Since pictures do not belong in the copy, please repeat every record below exactly without them.
************
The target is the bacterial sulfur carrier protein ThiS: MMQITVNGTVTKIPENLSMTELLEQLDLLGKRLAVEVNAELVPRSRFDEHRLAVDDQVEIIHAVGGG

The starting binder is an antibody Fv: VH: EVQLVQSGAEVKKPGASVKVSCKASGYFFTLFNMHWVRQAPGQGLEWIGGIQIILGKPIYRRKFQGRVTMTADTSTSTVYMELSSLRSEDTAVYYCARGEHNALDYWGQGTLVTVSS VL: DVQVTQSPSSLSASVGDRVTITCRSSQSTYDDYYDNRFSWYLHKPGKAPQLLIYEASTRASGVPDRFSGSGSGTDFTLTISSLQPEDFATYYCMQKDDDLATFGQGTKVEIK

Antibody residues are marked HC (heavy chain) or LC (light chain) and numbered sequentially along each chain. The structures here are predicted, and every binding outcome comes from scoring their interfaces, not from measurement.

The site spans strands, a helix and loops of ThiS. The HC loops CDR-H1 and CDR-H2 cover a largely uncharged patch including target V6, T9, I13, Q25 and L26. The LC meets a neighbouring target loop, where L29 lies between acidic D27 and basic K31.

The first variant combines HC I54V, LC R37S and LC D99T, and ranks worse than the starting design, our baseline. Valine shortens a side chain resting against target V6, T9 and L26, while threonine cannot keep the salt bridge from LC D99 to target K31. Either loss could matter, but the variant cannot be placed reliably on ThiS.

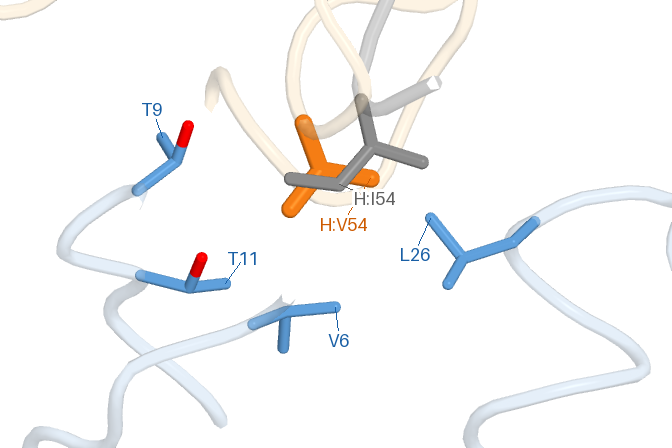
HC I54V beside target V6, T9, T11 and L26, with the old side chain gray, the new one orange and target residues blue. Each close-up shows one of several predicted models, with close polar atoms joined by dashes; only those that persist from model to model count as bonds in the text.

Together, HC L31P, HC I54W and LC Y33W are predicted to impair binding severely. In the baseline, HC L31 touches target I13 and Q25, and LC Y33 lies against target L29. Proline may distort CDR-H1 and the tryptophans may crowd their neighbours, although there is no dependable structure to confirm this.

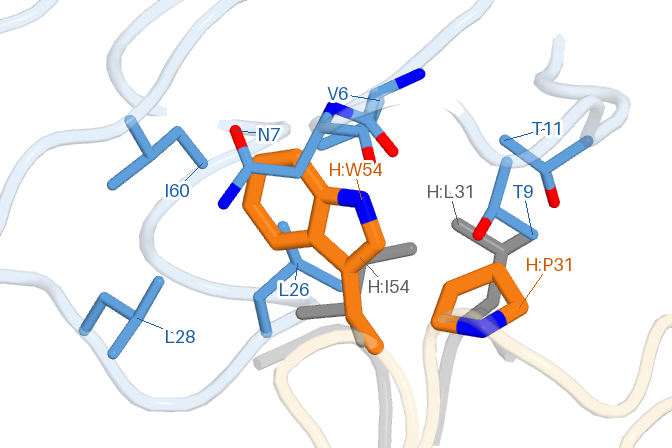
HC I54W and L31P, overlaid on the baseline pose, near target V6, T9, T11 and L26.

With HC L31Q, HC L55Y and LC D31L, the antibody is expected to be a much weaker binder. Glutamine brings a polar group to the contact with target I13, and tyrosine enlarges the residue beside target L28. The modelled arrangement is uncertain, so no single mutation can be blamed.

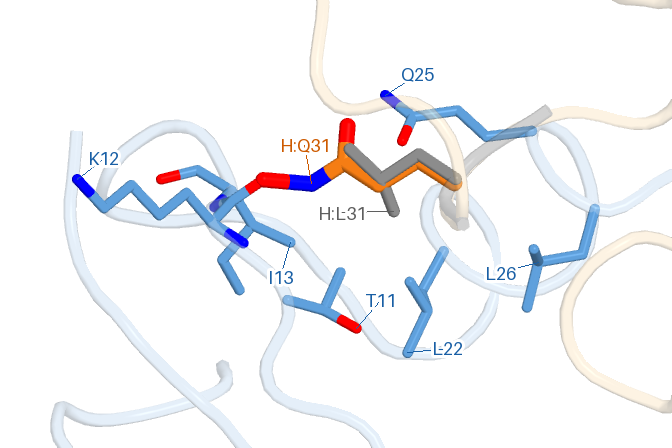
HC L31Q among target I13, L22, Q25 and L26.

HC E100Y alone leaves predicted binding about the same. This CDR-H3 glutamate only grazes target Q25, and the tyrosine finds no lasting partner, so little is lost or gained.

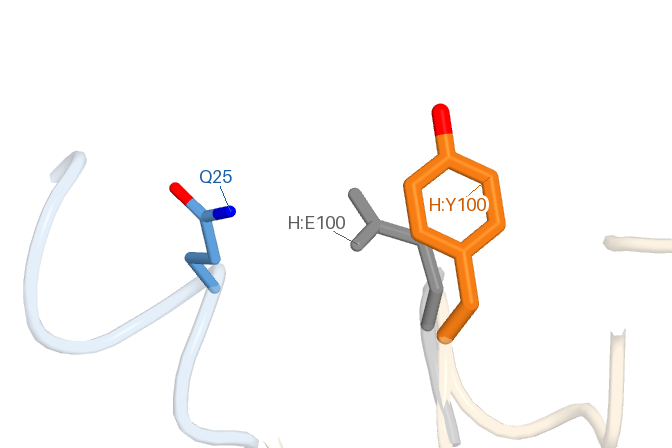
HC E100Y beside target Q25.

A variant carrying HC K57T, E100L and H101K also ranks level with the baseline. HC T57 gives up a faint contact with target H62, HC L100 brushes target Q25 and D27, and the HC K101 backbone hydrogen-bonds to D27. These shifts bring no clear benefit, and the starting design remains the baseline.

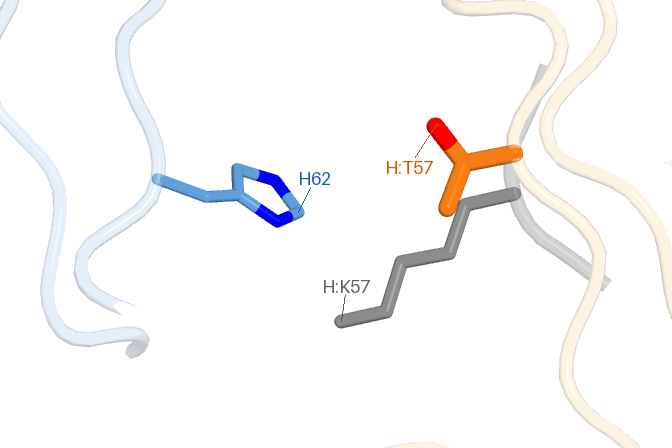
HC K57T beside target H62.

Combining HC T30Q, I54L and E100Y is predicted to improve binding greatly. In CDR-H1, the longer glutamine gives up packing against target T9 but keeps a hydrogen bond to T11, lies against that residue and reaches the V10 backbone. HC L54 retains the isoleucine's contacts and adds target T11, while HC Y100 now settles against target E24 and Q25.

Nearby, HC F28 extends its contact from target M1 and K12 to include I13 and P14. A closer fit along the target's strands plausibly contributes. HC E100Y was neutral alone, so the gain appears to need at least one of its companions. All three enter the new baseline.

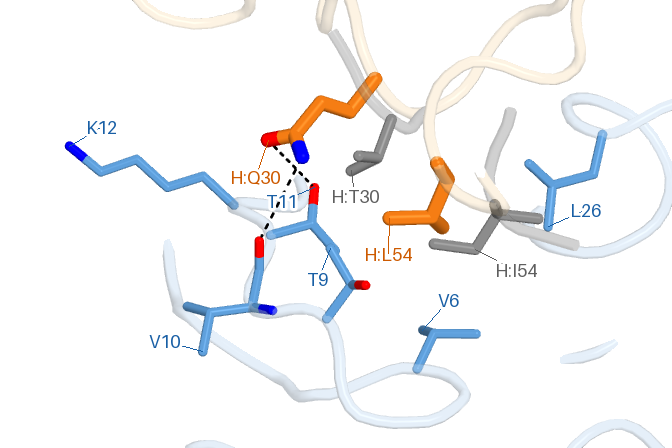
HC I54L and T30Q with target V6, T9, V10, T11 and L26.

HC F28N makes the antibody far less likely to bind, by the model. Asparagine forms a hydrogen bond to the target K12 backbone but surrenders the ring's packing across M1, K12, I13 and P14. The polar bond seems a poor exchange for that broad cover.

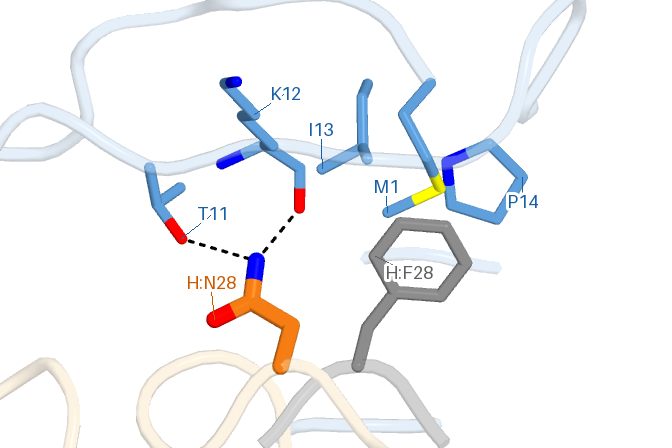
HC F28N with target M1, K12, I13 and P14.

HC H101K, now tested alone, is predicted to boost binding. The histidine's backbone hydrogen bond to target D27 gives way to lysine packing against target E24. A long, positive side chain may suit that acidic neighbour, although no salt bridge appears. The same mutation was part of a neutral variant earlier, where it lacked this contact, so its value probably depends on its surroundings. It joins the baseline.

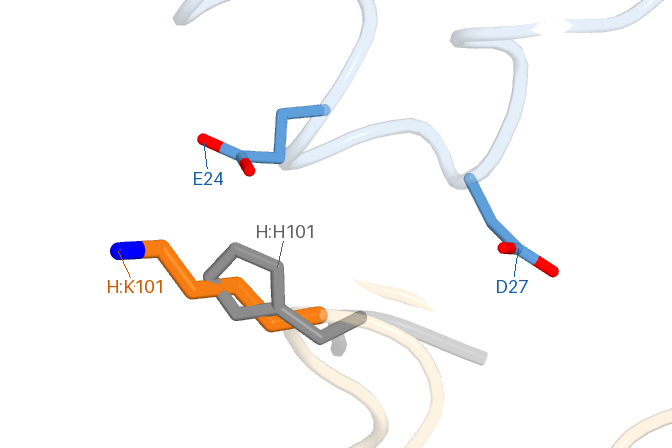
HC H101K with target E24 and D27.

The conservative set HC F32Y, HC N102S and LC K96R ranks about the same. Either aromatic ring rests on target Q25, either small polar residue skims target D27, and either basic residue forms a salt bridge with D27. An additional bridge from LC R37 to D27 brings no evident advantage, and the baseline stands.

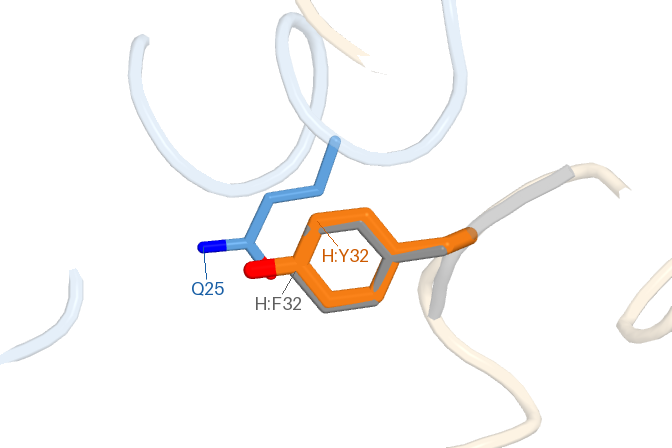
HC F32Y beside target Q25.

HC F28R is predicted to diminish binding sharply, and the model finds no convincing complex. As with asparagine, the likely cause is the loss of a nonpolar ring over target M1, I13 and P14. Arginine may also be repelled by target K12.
************
ANSWER TO THIS EXERCISE:
The target is the bacterial sulfur carrier protein ThiS: MMQITVNGTVTKIPENLSMTELLEQLDLLGKRLAVEVNAELVPRSRFDEHRLAVDDQVEIIHAVGGG

The starting binder is an antibody Fv: VH: EVQLVQSGAEVKKPGASVKVSCKASGYFFTLFNMHWVRQAPGQGLEWIGGIQIILGKPIYRRKFQGRVTMTADTSTSTVYMELSSLRSEDTAVYYCARGEHNALDYWGQGTLVTVSS VL: DVQVTQSPSSLSASVGDRVTITCRSSQSTYDDYYDNRFSWYLHKPGKAPQLLIYEASTRASGVPDRFSGSGSGTDFTLTISSLQPEDFATYYCMQKDDDLATFGQGTKVEIK

Antibody residues are marked HC (heavy chain) or LC (light chain) and numbered sequentially along each chain. The structures here are predicted, and every binding outcome comes from scoring their interfaces, not from measurement.

The site spans strands, a helix and loops of ThiS. The HC loops CDR-H1 and CDR-H2 cover a largely uncharged patch including target V6, T9, I13, Q25 and L26. The LC meets a neighbouring target loop, where L29 lies between acidic D27 and basic K31.

The first variant combines HC I54V, LC R37S and LC D99T, and ranks worse than the starting design, our baseline. Valine shortens a side chain resting against target V6, T9 and L26, while threonine cannot keep the salt bridge from LC D99 to target K31. Either loss could matter, but the variant cannot be placed reliably on ThiS.

HC I54V beside target V6, T9, T11 and L26, with the old side chain gray, the new one orange and target residues blue. Each close-up shows one of several predicted models, with close polar atoms joined by dashes; only those that persist from model to model count as bonds in the text.

Together, HC L31P, HC I54W and LC Y33W are predicted to impair binding severely. In the baseline, HC L31 touches target I13 and Q25, and LC Y33 lies against target L29. Proline may distort CDR-H1 and the tryptophans may crowd their neighbours, although there is no dependable structure to confirm this.

HC I54W and L31P, overlaid on the baseline pose, near target V6, T9, T11 and L26.

With HC L31Q, HC L55Y and LC D31L, the antibody is expected to be a much weaker binder. Glutamine brings a polar group to the contact with target I13, and tyrosine enlarges the residue beside target L28. The modelled arrangement is uncertain, so no single mutation can be blamed.

HC L31Q among target I13, L22, Q25 and L26.

HC E100Y alone leaves predicted binding about the same. This CDR-H3 glutamate only grazes target Q25, and the tyrosine finds no lasting partner, so little is lost or gained.

HC E100Y beside target Q25.

A variant carrying HC K57T, E100L and H101K also ranks level with the baseline. HC T57 gives up a faint contact with target H62, HC L100 brushes target Q25 and D27, and the HC K101 backbone hydrogen-bonds to D27. These shifts bring no clear benefit, and the starting design remains the baseline.

HC K57T beside target H62.

Combining HC T30Q, I54L and E100Y is predicted to improve binding greatly. In CDR-H1, the longer glutamine gives up packing against target T9 but keeps a hydrogen bond to T11, lies against that residue and reaches the V10 backbone. HC L54 retains the isoleucine's contacts and adds target T11, while HC Y100 now settles against target E24 and Q25.

Nearby, HC F28 extends its contact from target M1 and K12 to include I13 and P14. A closer fit along the target's strands plausibly contributes. HC E100Y was neutral alone, so the gain appears to need at least one of its companions. All three enter the new baseline.

HC I54L and T30Q with target V6, T9, V10, T11 and L26.

HC F28N makes the antibody far less likely to bind, by the model. Asparagine forms a hydrogen bond to the target K12 backbone but surrenders the ring's packing across M1, K12, I13 and P14. The polar bond seems a poor exchange for that broad cover.

HC F28N with target M1, K12, I13 and P14.

HC H101K, now tested alone, is predicted to boost binding. The histidine's backbone hydrogen bond to target D27 gives way to lysine packing against target E24. A long, positive side chain may suit that acidic neighbour, although no salt bridge appears. The same mutation was part of a neutral variant earlier, where it lacked this contact, so its value probably depends on its surroundings. It joins the baseline.

HC H101K with target E24 and D27.

The conservative set HC F32Y, HC N102S and LC K96R ranks about the same. Either aromatic ring rests on target Q25, either small polar residue skims target D27, and either basic residue forms a salt bridge with D27. An additional bridge from LC R37 to D27 brings no evident advantage, and the baseline stands.

HC F32Y beside target Q25.

HC F28R is predicted to diminish binding sharply, and the model finds no convincing complex. As with asparagine, the likely cause is the loss of a nonpolar ring over target M1, I13 and P14. Arginine may also be repelled by target K12.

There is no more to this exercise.